El artículo 30, del capítulo II de Procedimiento Asistencial de la Ley 3.908, especifica que después que un menor es demorado por un delito, el "...juez de menores citará a una audiencia al padre madre o tutor (...) interrogará al menor (...). Requerirá los informes pertinentes sobre la situación psicosocial del menor y resolverá de inmediato la cuestión aplicando el precepto legal que corresponda y disponiendo de éste". Puntualmente realizará la entrega del menor a sus padres paralelo a implementar medidas tutelares, en cuanto a asistencia psicológica, la situación de escolaridad y tratamiento de adicciones si así lo exigiere la situación.

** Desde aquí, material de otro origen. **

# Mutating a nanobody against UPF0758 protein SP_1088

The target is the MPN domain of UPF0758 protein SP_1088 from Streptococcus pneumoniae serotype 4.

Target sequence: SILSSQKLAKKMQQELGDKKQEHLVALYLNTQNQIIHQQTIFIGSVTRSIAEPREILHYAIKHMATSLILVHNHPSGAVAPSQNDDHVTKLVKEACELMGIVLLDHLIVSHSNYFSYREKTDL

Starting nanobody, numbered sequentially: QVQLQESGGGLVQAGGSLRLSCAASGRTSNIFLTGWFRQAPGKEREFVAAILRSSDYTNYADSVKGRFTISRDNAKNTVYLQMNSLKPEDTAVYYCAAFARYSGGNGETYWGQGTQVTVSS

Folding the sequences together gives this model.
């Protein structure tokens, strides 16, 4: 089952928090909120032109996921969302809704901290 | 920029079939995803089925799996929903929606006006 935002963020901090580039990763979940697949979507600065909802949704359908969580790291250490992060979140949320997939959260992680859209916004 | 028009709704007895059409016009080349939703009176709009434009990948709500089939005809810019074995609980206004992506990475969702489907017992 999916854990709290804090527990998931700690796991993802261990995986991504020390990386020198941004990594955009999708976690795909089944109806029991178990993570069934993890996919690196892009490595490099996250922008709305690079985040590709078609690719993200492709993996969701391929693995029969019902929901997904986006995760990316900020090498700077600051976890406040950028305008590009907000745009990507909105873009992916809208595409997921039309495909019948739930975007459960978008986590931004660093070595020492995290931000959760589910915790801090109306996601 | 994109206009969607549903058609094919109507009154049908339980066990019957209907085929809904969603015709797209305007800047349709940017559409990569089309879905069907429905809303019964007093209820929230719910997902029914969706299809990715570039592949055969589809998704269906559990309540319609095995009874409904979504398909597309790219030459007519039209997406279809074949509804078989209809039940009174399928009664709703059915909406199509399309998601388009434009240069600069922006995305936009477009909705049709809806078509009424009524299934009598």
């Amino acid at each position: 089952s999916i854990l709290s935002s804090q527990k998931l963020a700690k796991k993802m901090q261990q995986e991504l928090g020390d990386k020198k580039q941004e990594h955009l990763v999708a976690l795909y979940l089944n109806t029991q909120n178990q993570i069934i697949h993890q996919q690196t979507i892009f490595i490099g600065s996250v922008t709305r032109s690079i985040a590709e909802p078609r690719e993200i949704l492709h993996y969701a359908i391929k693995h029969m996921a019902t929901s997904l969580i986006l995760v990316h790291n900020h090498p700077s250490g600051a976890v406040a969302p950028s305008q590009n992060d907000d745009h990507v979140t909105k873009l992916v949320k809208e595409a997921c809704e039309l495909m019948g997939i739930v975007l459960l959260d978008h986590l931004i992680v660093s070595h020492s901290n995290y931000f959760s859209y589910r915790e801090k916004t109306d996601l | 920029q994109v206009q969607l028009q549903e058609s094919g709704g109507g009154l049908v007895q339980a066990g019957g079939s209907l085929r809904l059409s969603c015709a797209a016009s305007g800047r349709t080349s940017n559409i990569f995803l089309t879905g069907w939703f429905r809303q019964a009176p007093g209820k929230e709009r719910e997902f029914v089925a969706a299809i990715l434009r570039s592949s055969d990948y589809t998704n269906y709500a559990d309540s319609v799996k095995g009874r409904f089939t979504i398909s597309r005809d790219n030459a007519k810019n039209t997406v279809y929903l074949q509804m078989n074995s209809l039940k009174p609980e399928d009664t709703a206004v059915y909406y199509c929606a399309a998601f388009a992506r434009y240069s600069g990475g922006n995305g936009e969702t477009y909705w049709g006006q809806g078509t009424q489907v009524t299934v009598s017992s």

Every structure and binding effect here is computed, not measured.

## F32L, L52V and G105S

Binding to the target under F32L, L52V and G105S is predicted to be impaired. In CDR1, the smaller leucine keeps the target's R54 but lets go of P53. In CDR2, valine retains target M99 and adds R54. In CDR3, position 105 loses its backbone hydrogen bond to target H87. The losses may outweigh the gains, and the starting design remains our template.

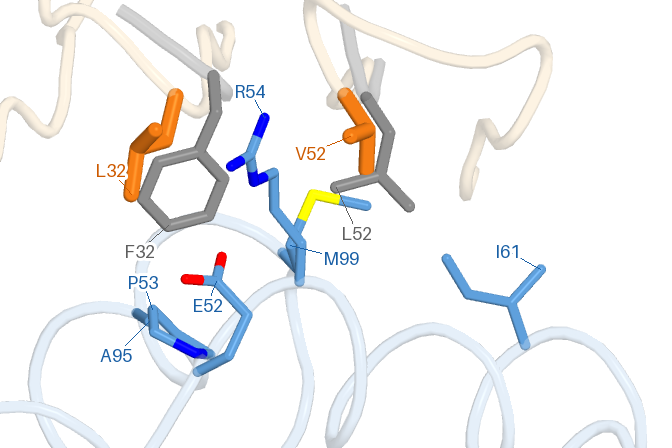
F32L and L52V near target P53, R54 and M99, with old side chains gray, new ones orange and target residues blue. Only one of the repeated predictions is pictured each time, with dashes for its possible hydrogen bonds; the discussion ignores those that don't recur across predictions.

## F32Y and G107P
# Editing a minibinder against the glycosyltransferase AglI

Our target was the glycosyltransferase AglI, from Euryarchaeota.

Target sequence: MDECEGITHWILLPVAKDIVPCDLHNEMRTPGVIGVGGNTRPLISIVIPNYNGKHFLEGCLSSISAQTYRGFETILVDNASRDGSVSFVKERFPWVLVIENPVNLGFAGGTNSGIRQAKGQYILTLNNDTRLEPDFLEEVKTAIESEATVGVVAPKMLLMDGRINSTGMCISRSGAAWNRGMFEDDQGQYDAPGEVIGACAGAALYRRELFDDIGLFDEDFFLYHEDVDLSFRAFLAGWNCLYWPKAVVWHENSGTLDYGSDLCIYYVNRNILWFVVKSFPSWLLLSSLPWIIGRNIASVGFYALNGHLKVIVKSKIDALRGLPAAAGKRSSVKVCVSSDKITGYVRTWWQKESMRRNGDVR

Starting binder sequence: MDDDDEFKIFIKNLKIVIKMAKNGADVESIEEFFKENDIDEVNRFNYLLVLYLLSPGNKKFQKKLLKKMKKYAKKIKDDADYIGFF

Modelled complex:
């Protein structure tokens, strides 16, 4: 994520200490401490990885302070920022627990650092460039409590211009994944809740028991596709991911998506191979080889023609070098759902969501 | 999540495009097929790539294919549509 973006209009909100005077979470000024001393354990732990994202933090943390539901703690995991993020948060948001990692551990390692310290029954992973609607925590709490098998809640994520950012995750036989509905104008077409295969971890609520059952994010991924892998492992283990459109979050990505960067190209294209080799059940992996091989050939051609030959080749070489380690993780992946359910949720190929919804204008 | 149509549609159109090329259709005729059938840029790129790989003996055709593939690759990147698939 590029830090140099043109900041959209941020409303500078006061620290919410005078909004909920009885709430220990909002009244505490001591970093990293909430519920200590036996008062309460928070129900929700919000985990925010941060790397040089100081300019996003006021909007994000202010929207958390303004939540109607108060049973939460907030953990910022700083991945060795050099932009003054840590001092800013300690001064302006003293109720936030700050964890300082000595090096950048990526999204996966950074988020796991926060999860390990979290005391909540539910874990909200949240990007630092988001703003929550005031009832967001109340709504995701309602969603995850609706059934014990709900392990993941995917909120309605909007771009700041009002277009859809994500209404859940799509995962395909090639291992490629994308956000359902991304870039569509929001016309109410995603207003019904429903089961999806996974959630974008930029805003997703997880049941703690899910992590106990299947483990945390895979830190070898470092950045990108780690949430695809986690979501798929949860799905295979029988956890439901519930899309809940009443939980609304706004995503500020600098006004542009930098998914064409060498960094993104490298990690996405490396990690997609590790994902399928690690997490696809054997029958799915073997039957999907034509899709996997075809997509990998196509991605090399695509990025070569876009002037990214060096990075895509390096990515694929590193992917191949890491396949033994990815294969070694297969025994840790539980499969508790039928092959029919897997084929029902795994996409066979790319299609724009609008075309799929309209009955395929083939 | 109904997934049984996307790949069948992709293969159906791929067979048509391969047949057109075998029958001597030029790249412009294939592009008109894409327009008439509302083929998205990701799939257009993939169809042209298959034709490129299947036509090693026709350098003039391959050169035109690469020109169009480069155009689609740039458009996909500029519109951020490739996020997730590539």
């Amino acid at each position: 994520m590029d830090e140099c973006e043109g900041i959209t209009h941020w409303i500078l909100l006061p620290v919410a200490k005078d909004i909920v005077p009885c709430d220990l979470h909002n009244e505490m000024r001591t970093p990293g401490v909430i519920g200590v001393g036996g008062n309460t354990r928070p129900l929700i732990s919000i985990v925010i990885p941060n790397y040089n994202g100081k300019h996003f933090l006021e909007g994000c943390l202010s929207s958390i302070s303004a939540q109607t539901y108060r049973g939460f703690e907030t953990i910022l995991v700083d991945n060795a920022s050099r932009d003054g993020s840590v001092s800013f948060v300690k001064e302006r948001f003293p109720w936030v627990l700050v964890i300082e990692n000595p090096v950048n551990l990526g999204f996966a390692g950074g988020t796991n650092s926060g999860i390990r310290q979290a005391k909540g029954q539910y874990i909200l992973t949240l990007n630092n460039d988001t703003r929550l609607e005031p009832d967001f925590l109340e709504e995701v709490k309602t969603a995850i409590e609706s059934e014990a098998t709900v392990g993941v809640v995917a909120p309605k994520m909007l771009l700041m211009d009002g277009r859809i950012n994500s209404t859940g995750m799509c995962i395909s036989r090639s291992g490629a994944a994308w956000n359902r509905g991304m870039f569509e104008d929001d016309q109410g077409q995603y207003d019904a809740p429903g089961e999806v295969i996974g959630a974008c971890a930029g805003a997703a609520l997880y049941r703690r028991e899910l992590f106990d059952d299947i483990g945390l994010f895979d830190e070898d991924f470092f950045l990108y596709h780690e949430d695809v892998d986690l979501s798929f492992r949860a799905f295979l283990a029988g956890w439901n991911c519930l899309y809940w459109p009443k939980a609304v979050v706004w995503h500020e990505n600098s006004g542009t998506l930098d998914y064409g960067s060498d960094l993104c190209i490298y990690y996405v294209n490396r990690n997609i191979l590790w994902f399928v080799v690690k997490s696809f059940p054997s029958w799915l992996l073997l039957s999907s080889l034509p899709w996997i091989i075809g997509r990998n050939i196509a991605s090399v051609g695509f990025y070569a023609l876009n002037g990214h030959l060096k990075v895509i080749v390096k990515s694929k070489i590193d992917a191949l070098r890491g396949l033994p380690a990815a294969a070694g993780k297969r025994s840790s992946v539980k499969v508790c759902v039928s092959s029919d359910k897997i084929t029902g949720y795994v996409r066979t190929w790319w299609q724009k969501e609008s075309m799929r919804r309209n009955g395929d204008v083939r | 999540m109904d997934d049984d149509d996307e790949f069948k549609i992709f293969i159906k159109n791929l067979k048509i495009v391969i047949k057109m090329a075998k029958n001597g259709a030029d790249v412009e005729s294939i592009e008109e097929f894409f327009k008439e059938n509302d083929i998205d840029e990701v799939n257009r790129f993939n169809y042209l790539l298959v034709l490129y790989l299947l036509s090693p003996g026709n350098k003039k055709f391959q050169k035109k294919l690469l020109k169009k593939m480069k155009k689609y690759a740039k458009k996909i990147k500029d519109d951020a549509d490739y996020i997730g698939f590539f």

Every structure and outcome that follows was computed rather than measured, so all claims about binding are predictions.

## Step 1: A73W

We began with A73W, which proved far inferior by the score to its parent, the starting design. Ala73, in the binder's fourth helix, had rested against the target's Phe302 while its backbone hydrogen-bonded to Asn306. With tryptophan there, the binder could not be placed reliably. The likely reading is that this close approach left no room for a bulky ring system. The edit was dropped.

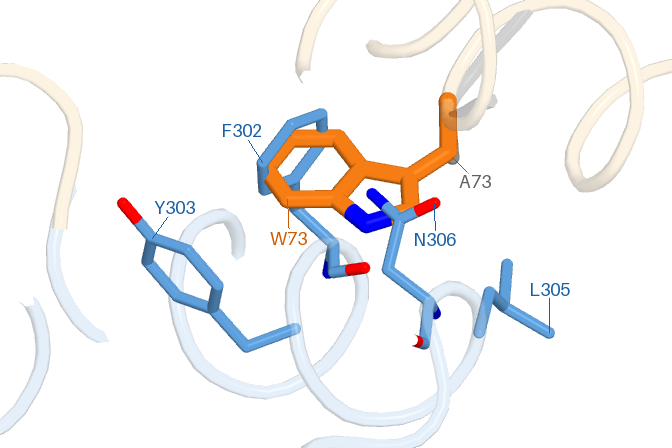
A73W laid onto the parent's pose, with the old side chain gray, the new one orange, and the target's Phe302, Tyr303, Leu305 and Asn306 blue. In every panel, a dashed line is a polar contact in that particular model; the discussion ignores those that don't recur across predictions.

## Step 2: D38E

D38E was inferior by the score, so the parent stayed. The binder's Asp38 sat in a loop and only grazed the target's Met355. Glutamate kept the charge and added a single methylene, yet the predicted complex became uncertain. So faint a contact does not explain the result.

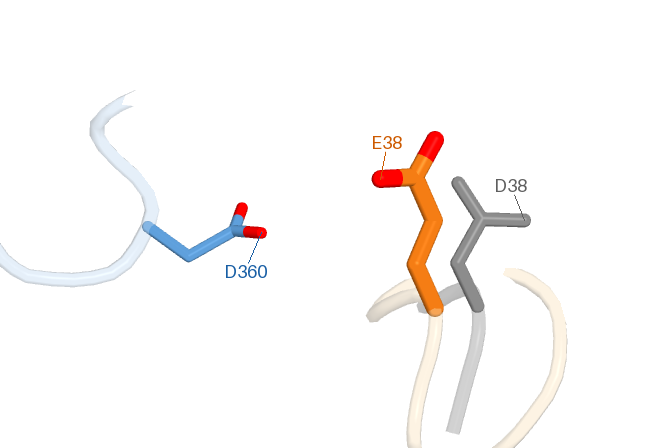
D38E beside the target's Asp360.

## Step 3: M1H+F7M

En caso de que el chico volviera a delinquir, se realizaría el mismo procedimiento. Si es reincidente y no se cumple con las medidas cautelares impuestas ni por parte del menor ni de los padres y/o tutores del menor, el juez podrá "declarar la privación de la patria potestad o la suspensión, o la privación de la tutela o guarda, según correspondiere" (art. 7, de la Ley 2.2278).
A tal fin el inciso "C" del artículo 38, indica que “si el menor tuviera graves problemas de conducta deberá internárselo en un establecimiento especial para menores donde será sometido a un tratamiento especial”. Justamente en Catamarca este tipo de instituciones, que deberían ser cerradas, no existen. Sólo se cuenta con el Centro Juvenil Santa Rosa, un instituto abierto y en el que los internos pueden ingresar y salir.
Los menores que fallecieron en la Alcaidía se encontraban alojados desde hacía más de 7 días, algunos 15 en la Alcaidía. Molas habría sido reincidente y ya habría estado en el Centro Juvenil Santa Rosa, a donde ingresó y salió.
Según la norma, tanto Molas como los demás no deberían haber permanecido en ese lugar más de 48 horas. Deberían haber estado alojados y asistidos en un instituto para menores, pero a puertas cerradas. No en la Alcaidía, un lugar de tránsito,
Beneficios que nunca se Cumplieron
Desde mayo de 2007 los menores varones que cometen un delito son alojados en la flamante Alcaidía Policial. Edificio que había sido reacondicionado para tal fin. En esa oportunidad el Subsecretario de Seguridad, Luis Baracat, después de visitar las instalaciones, había adelantado que el lugar traería "aparejado un sinfín de beneficios para los menores, como primera medida". El lugar cuenta con un sector de alojamiento, tres patios internos, un salón de usos múltiple y otro patio externo. El funcionario prometió en ese entonces que los lugares mencionados darían "la posibilidad de que distintos organismos vinculados al trabajo con los menores puedan desarrollar sus tareas". La realidad indica que nada se cumplió.